Simulation of Particle-laden Turbulent Flow in OpenFOAM

Our work attempts to provide a comprehensive analysis of modelling two-phase flows (fluid-particle) with regard to computational requirements, available models, challenges and limitations. The adopted case (particle-laden backward facing step (BFS) flow) is numerically simulated in the framework of Eulerian-Lanrangian method (RANS-DEM) using OpenFOAM. Firstly, the case was simulated as single-phase (fluid without particles) using solver pimpleFOAM in order to define the simulation parameters and the meshing requirement, giving good agreement with the measured fluid velocity profiles in the experiment. Later on, the case was modified as a two-phase system by including the particles and simulated using two similar yet different solvers namely DPMFoam (standard OpenFOAM solver) and pimpleLPTFoam (self-compiled solver).
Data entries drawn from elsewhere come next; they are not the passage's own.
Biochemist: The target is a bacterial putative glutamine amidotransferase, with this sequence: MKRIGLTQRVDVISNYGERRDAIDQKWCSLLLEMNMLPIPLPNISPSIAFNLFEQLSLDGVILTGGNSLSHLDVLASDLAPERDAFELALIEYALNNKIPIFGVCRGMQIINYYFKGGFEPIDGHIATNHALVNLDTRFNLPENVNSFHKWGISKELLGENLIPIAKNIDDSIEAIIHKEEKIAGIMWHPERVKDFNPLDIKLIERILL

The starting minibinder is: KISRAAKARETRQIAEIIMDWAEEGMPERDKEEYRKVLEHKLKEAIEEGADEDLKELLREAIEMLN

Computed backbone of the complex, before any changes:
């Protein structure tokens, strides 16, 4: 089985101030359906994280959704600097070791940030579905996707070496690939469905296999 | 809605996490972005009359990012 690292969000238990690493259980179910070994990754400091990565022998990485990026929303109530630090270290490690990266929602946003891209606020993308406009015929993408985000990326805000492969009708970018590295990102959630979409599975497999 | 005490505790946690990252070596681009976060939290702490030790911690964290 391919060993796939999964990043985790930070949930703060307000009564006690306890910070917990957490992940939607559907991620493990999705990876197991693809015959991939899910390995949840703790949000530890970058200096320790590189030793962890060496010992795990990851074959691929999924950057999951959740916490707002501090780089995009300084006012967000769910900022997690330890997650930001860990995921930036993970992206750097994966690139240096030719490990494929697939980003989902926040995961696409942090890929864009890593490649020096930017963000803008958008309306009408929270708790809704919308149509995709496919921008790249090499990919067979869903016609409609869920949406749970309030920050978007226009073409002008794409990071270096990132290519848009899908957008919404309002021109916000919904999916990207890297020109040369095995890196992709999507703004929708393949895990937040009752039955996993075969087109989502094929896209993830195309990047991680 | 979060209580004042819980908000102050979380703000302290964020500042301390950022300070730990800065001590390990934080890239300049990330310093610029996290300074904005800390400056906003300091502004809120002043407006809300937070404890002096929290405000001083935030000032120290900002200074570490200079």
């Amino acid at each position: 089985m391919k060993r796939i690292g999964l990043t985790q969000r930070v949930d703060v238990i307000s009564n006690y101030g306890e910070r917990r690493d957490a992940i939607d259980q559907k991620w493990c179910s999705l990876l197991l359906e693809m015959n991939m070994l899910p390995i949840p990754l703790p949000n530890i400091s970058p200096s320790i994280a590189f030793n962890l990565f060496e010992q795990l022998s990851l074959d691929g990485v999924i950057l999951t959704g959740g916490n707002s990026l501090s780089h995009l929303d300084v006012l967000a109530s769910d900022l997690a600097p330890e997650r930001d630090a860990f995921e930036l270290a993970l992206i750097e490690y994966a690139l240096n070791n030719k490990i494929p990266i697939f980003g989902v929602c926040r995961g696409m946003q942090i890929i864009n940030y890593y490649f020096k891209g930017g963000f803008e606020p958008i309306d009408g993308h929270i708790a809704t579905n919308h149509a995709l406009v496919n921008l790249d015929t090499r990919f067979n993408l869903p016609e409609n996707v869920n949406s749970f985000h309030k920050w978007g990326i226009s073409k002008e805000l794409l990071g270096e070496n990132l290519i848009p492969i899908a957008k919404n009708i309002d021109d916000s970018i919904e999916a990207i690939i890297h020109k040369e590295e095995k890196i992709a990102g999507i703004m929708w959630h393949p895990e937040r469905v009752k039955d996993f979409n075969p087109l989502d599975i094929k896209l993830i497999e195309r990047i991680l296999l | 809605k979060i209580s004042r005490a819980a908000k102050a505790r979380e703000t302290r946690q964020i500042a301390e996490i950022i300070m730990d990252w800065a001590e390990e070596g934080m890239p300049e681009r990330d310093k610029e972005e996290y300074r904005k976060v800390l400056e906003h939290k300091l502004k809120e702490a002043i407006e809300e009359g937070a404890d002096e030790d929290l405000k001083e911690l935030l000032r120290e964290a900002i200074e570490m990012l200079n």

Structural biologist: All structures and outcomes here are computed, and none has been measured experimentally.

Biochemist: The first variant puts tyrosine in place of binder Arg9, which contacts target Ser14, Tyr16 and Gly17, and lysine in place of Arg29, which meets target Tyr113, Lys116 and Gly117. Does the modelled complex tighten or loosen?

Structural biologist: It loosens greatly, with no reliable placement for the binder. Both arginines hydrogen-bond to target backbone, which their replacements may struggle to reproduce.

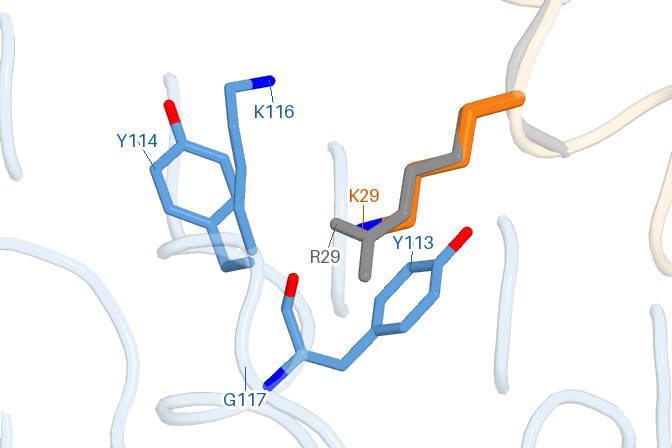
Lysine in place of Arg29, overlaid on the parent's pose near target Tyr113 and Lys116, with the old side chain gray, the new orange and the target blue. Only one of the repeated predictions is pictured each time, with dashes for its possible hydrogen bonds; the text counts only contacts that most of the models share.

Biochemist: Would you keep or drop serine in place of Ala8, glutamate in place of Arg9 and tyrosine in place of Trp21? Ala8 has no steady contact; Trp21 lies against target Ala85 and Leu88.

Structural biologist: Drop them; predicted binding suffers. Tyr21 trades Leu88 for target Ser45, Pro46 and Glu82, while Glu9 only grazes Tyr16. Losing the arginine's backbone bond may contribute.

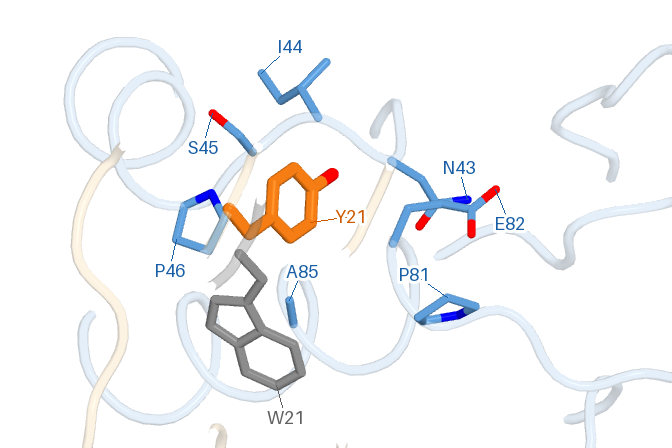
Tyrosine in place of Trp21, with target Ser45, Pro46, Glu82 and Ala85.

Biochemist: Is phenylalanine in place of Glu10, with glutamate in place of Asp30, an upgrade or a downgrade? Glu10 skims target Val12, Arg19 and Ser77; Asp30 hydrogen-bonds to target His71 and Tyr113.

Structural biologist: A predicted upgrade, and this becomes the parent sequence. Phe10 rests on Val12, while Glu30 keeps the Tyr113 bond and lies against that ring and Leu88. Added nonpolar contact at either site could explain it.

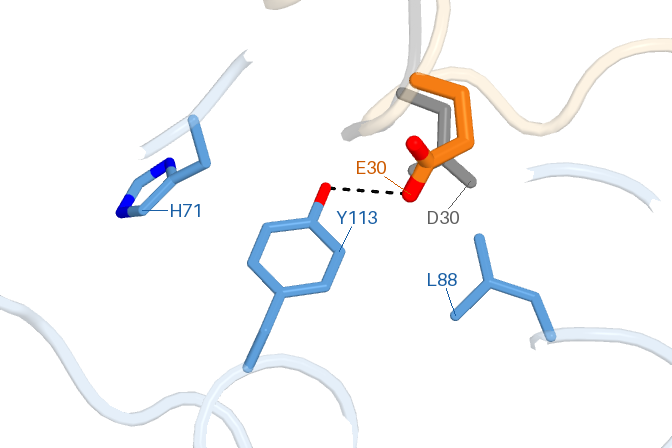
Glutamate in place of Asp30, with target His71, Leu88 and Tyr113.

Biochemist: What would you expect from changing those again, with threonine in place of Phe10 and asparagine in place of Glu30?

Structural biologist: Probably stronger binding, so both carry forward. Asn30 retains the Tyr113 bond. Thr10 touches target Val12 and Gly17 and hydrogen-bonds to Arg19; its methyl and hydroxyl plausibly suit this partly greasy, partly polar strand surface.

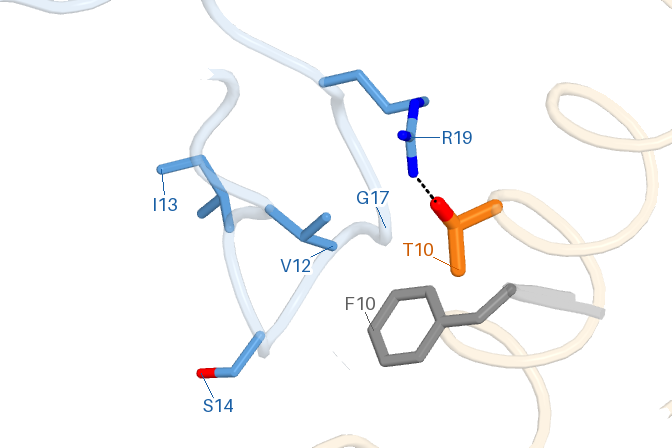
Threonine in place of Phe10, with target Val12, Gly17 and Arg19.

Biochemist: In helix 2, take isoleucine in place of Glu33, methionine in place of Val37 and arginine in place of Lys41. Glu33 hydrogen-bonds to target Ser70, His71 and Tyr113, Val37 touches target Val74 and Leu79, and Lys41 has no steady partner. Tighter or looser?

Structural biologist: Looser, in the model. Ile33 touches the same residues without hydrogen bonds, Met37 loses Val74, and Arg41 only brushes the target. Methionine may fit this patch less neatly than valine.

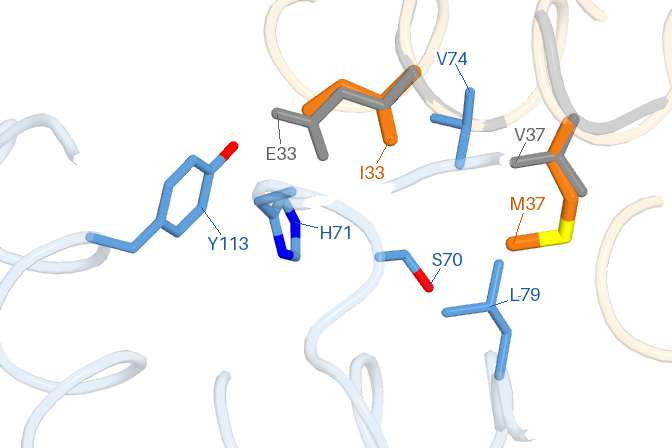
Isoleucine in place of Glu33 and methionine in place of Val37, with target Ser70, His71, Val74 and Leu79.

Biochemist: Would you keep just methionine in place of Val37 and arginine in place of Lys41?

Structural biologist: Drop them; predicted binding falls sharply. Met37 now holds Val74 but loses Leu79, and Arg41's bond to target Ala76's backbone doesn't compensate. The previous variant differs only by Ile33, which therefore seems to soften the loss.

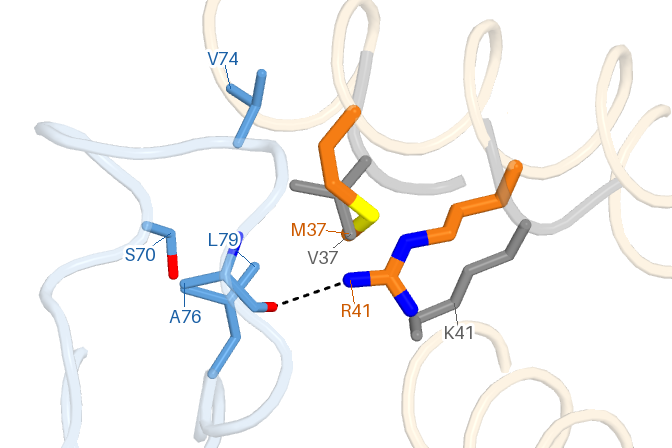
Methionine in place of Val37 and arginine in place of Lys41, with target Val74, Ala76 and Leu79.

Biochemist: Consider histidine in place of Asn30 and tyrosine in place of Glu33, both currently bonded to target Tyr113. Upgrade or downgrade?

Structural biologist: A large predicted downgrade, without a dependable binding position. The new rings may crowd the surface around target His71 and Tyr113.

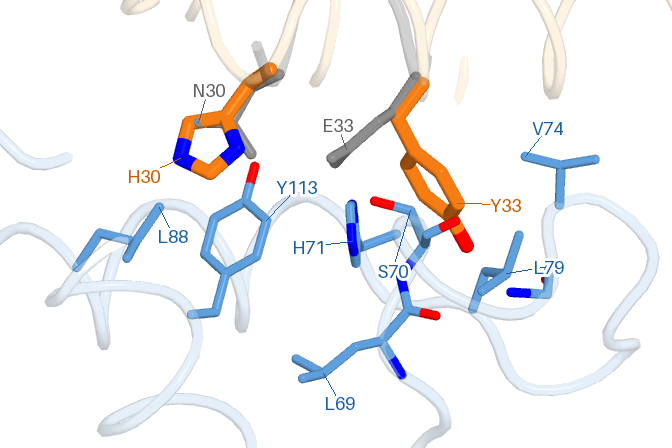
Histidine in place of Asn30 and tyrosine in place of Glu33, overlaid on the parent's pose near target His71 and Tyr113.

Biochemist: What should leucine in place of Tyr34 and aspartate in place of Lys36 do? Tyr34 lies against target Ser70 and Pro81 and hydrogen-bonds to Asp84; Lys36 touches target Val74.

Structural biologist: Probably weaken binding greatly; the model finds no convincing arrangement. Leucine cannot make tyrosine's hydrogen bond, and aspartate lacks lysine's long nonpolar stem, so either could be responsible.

The simulation results obtained from these two solvers demonstrate almost no difference due to small concentration of particles, indicating that one can save significant computational resources by not considering void fraction in the governing fluid flow equations. Investigation on the coupling regime demonstrates almost no difference in predicted fluid and particle velocity profiles corresponding 1-way and 2-way coupling, as the small number of particles in each CFD cell are unable to modify flow fields significantly. Analysis on different initial velocities of particles shows that by proving zero initial velocity to the particles, they get the opportunity to attain the real velocity depending upon the flow around them and the particle response time (Stokes number). Our study shows that RANS-DEM with simple dispersion models is unable to predict the particle dispersion correctly, thus more sophisticated dispersion models are required.